AT&T said its users can expect "a better mobile experience" in the city, with technology it's been working on for over a year that combines both permanent and temporary upgrades to the carrier's cellular connectivity. The company's $40 million investment in its Minneapolis wireless network boost includes coverage within the U.S. Bank Stadium (where the game will take place), as well as outside the stadium in hotels, airports, and other venues that will see increased traffic in a few weeks.
- Upgraded in-stadium Distributed Antenna System (DAS) offering "nearly 220% more LTE capacity."
- More than 800 hidden antennas in the stadium to help manage wireless traffic.
- DAS installed at 16 total locations in Minneapolis.
- 10 Cell on Wheels (COWs, or temporary towers) deployed to further support reliability of AT&T's network.
- 5G Evolution with 256 QAM, 4x4 MIMO, and 3-way carrier aggregation in select areas on supported smartphones.
- 24 new permanent cell sites and more than 230 permanent small cell sites.
- Introduction of LTE Advanced features to 4G LTE network "for greater capacity and faster peak data speeds."
- Addition of 48 percent more antennas to DAS inside stadium.

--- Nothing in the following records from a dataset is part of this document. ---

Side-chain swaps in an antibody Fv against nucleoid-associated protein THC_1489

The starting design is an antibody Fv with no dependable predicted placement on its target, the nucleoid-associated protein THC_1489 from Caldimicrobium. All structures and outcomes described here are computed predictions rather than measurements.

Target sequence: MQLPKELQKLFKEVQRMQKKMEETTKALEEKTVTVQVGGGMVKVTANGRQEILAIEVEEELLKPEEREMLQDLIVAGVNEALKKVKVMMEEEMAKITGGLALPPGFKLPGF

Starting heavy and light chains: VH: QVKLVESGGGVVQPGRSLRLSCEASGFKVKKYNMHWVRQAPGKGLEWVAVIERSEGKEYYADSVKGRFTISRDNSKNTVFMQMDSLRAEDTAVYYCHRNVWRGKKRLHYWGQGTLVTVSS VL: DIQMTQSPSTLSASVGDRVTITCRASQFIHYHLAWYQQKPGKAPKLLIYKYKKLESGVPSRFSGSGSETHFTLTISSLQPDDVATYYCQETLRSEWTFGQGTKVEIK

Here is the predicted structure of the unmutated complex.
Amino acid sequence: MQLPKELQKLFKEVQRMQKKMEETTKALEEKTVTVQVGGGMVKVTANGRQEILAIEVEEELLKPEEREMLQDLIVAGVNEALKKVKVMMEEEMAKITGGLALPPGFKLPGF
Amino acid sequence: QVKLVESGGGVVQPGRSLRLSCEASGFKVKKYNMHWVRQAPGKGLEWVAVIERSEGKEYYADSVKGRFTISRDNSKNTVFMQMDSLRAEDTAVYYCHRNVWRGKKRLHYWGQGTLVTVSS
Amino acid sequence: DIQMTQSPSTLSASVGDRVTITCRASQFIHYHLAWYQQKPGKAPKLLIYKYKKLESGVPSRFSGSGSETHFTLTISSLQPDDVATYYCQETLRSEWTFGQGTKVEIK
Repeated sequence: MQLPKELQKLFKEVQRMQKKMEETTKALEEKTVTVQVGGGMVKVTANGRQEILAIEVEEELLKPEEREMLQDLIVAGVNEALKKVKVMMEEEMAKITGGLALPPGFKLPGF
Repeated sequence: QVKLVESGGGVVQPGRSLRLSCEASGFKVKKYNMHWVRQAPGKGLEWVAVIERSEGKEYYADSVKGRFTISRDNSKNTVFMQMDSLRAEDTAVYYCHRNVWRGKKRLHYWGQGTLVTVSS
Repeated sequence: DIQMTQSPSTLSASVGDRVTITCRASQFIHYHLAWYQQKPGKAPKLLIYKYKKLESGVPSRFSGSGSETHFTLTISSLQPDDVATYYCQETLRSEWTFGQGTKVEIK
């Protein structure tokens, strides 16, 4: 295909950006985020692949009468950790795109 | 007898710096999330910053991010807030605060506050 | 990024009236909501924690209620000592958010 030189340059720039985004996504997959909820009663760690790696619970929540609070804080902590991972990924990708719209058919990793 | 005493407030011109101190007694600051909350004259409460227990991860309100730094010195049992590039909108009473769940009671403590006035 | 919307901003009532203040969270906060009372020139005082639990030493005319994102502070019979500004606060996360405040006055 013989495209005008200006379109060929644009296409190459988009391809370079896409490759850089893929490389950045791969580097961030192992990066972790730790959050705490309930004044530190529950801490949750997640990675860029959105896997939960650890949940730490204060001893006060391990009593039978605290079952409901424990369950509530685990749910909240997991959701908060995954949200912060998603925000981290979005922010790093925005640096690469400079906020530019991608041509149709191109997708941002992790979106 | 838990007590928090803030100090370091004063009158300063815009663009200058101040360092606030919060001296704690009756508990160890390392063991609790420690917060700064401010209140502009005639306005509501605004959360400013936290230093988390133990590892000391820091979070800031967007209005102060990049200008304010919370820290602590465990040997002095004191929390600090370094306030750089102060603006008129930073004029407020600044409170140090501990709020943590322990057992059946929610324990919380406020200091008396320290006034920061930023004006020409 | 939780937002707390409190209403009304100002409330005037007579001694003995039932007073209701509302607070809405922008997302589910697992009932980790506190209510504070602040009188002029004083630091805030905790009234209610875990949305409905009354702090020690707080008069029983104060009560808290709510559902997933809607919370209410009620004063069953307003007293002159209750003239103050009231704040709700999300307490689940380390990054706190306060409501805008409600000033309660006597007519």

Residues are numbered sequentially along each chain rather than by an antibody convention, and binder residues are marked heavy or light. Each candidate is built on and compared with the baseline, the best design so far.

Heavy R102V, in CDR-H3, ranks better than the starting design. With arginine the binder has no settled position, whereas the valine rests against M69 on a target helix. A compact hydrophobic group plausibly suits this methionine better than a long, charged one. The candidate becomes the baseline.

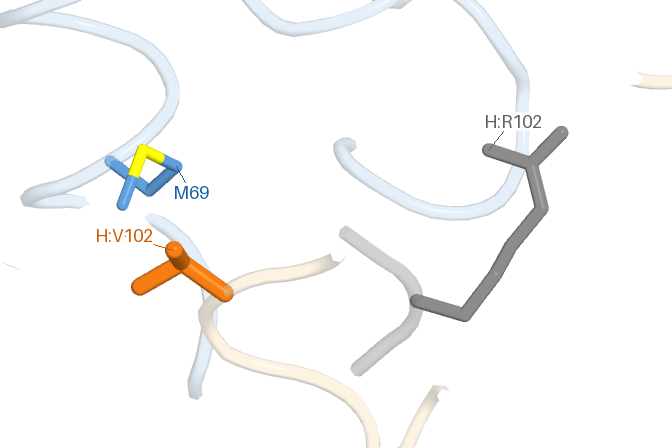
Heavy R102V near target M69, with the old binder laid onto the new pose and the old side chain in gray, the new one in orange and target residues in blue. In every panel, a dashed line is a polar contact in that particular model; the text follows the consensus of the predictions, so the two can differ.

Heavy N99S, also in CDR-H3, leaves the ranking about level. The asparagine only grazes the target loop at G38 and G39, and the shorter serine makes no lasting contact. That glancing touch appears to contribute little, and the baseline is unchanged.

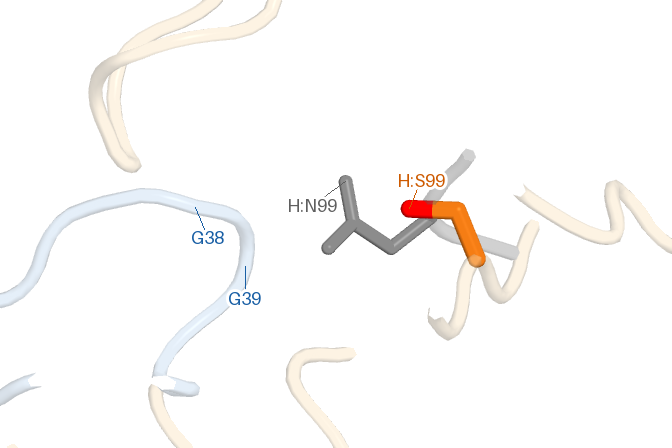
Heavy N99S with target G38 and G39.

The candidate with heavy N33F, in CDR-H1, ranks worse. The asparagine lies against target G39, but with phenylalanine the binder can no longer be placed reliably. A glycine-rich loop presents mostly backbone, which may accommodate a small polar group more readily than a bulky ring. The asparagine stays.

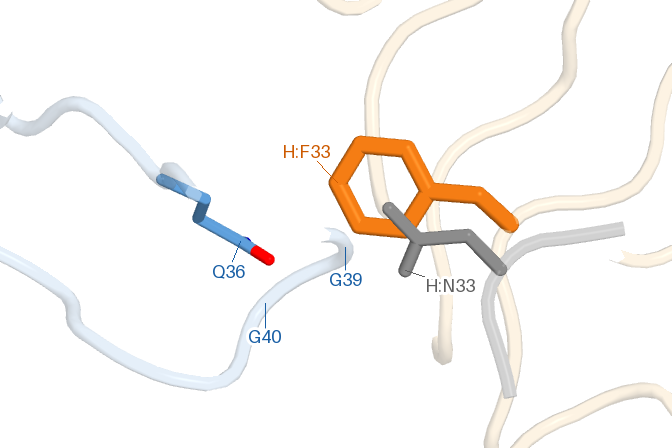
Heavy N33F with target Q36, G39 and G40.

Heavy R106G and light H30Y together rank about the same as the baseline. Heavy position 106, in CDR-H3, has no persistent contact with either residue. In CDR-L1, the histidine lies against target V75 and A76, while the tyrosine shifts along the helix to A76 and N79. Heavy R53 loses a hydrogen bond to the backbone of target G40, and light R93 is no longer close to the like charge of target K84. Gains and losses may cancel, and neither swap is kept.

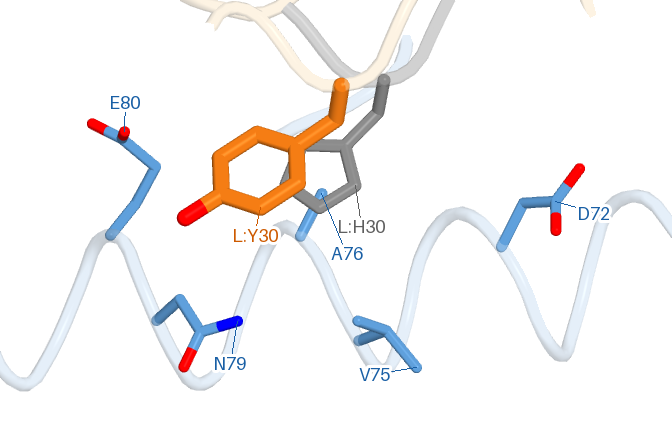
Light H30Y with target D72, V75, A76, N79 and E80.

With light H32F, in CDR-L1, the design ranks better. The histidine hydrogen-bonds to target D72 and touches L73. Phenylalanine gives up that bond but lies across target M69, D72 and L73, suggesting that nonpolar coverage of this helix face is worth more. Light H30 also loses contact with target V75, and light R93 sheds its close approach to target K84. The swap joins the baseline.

- New neural host DAS in Mall of America to boost network capacity by 900 percent.
- Similar system added to Minneapolis-Saint Paul International Airport to boost network capacity by more than 1,000 percent.
- Boosting network capacity 30x in U.S. Bank Stadium, 35x in the convention center, and 16x in Xcel Energy Center.
- Doubling the amount of LTE spectrum in the Twin Cities, along with carrier aggregation, 256 QAM, and 4x4 MIMO.
- Deploying more than 120 small cells across Minneapolis and surrounding areas.
- Increasing upload speeds up to 40 percent inside the stadium with Centralized Radio Access Network (C-RAN) technology.
Although it won't launch in time for Super Bowl LII, T-Mobile has also provided more details on its own plans for a true 5G network, while commenting on AT&T's "#Fake5G" debut in 2017. T-Mobile said its schedule for 5G hasn't changed, and is still on track to debut nationwide by 2020. The company said it's been "encouraged" by confirmed chipset and OEM plans to launch wider support for 5G smartphones in 2019, which will initiate broad support for a "real 5G" network.